落魄書生撈撈衣袋,只掏出僅剩的二文錢,這點錢哪能上得了檯面,摸摸鼻子,不太甘願地踱向門。
「賈少爺,不玩了呀?」莊家對書生叫著。
書生皺眉擠出張苦瓜臉。「輸光了,下次再來吧。」
「那您好走,下次再光臨啊!」莊家笑著送客。雖然書生的賭金都不大,不過他常來加上十賭九輸,輸了錢也傻傻的沒有什麼怨言,算是好客人了,值得多招呼聲。

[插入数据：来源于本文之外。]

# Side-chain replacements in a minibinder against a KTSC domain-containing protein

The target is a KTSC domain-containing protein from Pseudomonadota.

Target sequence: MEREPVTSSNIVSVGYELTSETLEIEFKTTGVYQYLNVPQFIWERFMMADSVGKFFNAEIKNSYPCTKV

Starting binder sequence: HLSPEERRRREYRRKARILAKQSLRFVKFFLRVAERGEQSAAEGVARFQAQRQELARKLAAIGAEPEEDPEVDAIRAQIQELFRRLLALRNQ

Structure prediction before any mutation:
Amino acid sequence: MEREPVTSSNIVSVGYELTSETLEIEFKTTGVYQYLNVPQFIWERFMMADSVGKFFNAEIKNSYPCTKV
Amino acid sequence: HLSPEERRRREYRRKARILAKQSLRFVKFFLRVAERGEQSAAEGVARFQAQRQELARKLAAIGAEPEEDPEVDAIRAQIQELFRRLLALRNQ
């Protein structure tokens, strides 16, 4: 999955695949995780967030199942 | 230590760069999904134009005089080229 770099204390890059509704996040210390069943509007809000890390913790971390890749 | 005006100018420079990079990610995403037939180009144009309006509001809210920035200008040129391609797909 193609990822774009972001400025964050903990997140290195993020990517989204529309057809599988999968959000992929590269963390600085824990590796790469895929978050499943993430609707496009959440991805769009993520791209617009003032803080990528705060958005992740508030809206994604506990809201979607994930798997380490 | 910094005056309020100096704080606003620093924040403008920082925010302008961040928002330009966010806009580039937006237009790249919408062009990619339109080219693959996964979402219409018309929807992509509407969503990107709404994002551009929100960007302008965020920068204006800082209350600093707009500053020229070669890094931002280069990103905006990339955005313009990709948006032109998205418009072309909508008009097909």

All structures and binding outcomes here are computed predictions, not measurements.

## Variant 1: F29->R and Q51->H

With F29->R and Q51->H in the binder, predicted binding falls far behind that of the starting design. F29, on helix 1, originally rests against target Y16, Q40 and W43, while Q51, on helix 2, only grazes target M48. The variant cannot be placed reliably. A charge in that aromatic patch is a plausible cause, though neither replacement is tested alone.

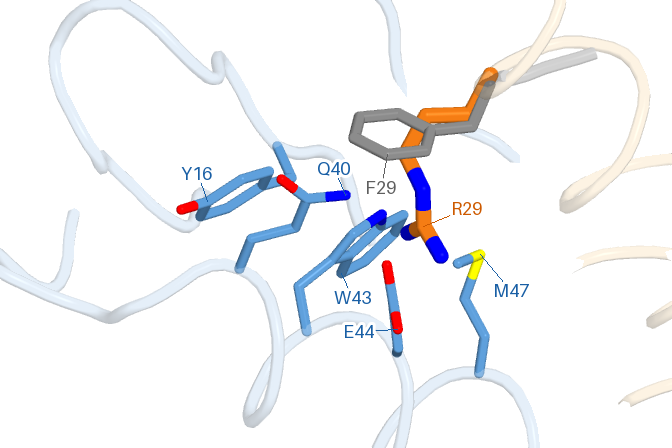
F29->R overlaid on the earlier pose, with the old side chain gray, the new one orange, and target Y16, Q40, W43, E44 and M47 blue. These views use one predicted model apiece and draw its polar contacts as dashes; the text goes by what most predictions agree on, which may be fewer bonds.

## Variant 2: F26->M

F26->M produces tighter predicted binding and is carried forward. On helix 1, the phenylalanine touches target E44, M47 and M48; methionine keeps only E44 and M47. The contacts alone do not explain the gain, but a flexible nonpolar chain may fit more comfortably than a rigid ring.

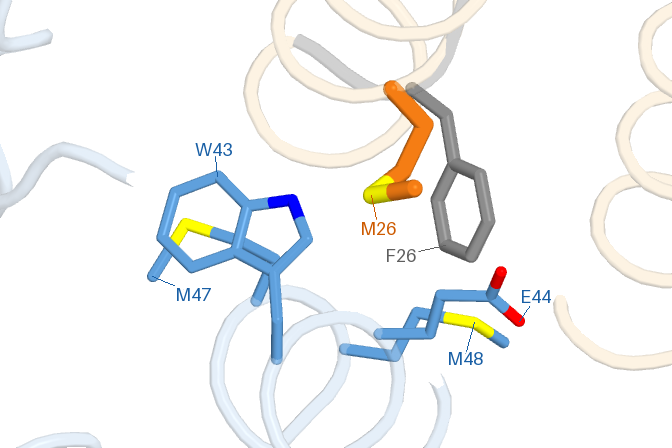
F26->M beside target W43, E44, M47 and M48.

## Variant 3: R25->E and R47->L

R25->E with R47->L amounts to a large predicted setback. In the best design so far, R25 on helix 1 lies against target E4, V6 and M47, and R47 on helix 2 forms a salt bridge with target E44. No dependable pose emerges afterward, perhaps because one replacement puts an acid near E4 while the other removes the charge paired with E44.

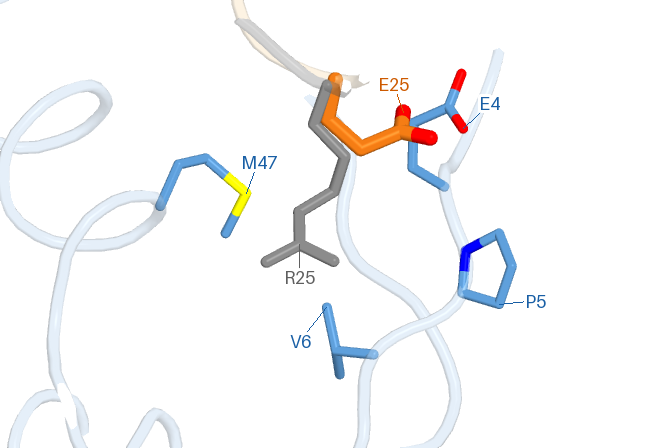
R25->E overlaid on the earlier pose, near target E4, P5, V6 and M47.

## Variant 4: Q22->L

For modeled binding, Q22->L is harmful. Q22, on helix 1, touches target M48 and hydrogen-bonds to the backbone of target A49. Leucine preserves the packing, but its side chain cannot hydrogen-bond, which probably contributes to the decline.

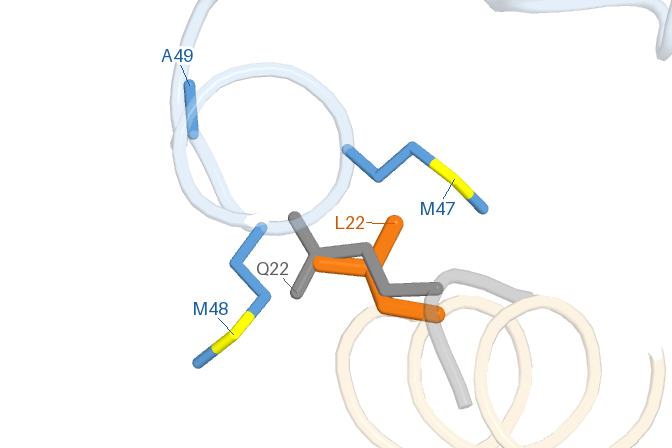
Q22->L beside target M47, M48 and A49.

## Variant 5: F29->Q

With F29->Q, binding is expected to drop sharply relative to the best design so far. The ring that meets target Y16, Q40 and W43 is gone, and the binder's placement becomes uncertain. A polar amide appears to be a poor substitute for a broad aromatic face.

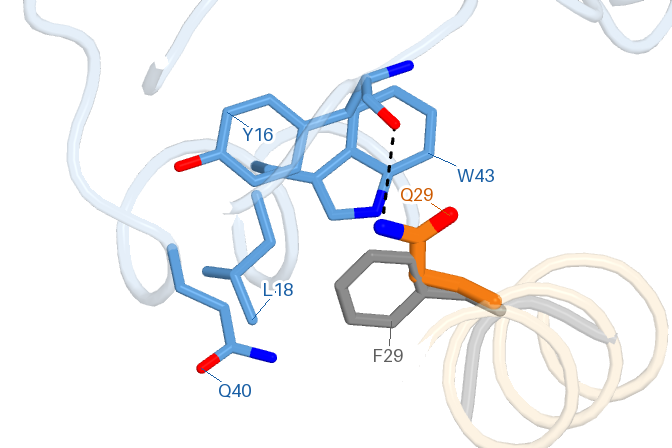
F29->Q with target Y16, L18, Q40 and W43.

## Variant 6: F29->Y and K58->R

書生對莊家揮揮手,走出睹場,越過巷子來到對面的小酒樓。酒樓里坐滿了七成,生意不錯,他挑了個角落的空桌坐下,店小二馬上上來招呼。
「賈少爺,又見到您了!看您從對面過來,是不是贏了錢要慶祝一番呢?」店小二邊抹著桌子邊說。
書生將手裡的二文錢放到桌上,訥訥地出聲:「我餓了,看能吃什麼填肚子。」
店小二輕聲笑。「原來賈少爺的手氣不好輸了,二文錢只能吃個大滷麵嘍!」
「那就來一碗吧。」書生也不挑剔。
「行,馬上就到,您稍等!」店小二應聲,拿了錢走開。
書生手把玩著筷子等面來,一顆腦袋四處轉動觀察著店裡的人,也注意聽聽京城裡有沒有發生什麼事。酒樓飯館一向是消息最流通的地方,只要在這裡坐上一天,就能聽到不少富豪聞人的流言,甚至連皇宮內苑裡皇帝的家務事都能聽聞得到,不過大多都被加油添醋誇大了事實就是,真假就要靠自己去判斷了。
當然你看別人,別人的眼光也可能會轉向你。只是像書生眉角、眼角和唇角全都往下垂的一臉倒霉相,還有唇邊那顆突兀的貪吃痣教人看了有些倒胃口,所以他頂多只能得到旁人一掃而過的目光,沒人有興趣再多看他一眼。不過書生對於自己不出色的外表倒是一點也不在意,這樣反而能讓他不受到打擾。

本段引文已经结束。